Differential games of partial information forward-backward doubly stochastic differential equations and applications

TL;DR

This paper introduces a new class of differential game problems involving forward-backward doubly stochastic differential equations with partial information, providing theoretical conditions for equilibrium and saddle points, and illustrating with a linear-quadratic example.

Contribution

It develops necessary and sufficient conditions for equilibrium and saddle points in a novel class of stochastic differential games with partial information and doubly stochastic systems.

Findings

Derived explicit equilibrium expressions using stochastic filtering techniques.

Established theoretical conditions for equilibrium and saddle points in complex stochastic games.

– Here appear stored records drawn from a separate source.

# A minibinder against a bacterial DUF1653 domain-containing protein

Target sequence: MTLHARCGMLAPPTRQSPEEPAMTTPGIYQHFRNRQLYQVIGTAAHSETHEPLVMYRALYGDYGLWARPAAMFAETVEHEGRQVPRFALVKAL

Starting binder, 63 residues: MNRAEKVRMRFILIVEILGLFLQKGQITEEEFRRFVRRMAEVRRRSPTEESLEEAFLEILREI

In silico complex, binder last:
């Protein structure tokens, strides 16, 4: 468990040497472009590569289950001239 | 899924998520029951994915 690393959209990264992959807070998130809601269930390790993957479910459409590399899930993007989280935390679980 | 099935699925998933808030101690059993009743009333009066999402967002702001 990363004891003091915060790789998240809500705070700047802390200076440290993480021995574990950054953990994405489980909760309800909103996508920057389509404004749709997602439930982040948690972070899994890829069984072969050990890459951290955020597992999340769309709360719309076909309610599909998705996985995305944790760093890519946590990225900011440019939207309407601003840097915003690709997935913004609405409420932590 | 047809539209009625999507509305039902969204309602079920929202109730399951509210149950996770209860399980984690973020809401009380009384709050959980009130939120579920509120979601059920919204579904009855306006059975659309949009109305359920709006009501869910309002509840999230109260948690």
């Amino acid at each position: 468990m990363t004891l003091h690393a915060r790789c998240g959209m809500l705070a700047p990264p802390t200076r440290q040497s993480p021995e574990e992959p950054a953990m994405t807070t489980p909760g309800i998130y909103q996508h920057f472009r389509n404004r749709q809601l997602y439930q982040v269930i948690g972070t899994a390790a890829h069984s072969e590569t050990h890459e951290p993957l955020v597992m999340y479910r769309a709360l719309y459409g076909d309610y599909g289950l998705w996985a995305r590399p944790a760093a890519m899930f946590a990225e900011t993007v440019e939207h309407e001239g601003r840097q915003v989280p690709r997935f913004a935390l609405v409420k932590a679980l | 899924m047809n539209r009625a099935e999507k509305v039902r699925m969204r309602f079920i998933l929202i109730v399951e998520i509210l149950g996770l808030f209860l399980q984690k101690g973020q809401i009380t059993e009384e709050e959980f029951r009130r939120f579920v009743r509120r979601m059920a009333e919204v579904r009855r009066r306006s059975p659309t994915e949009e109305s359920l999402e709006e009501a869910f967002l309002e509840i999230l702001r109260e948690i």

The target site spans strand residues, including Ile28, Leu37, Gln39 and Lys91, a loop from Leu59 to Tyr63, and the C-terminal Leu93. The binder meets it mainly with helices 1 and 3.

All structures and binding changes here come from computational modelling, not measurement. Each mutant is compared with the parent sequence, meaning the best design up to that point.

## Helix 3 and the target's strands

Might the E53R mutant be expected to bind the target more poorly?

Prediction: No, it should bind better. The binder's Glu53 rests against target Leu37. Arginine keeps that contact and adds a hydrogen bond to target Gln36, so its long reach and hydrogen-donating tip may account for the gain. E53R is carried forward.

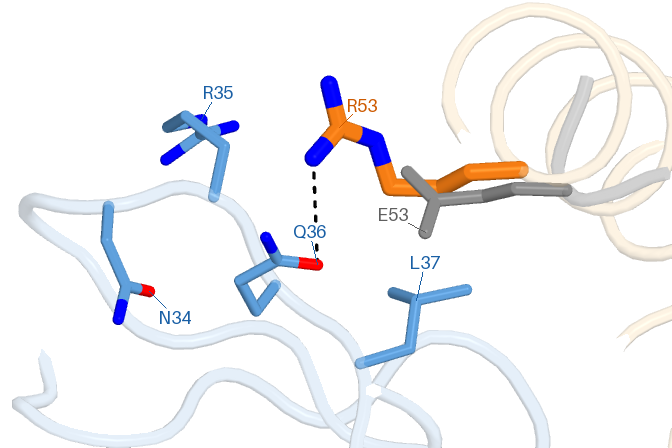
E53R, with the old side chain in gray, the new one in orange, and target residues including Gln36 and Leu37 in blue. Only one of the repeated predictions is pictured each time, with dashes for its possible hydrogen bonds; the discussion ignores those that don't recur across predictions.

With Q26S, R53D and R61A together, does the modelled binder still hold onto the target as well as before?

Illustrated the application with a linear-quadratic nonzero-sum differential game.

Abstract

This paper is concerned with a new type of differential game problems of forwardbackward stochastic systems. There are three distinguishing features: Firstly, our game systems are forward-backward doubly stochastic differential equations, which is a class of more general game systems than other forward-backward stochastic game systems without doubly stochastic terms; Secondly, forward equations are directly related to backward equations at initial time, not terminal time; Thirdly, the admissible control is required to be adapted to a sub-information of the full information generated by the underlying Brownian motions. We give a necessary and a sufficient conditions for both an equilibrium point of nonzero-sum games and a saddle point of zero-sum games. Finally, we work out an example of linear-quadratic nonzero-sum differential games to illustrate the theoretical applications. Applying some stochastic filtering techniques, we obtain the explicit expression of the equilibrium point.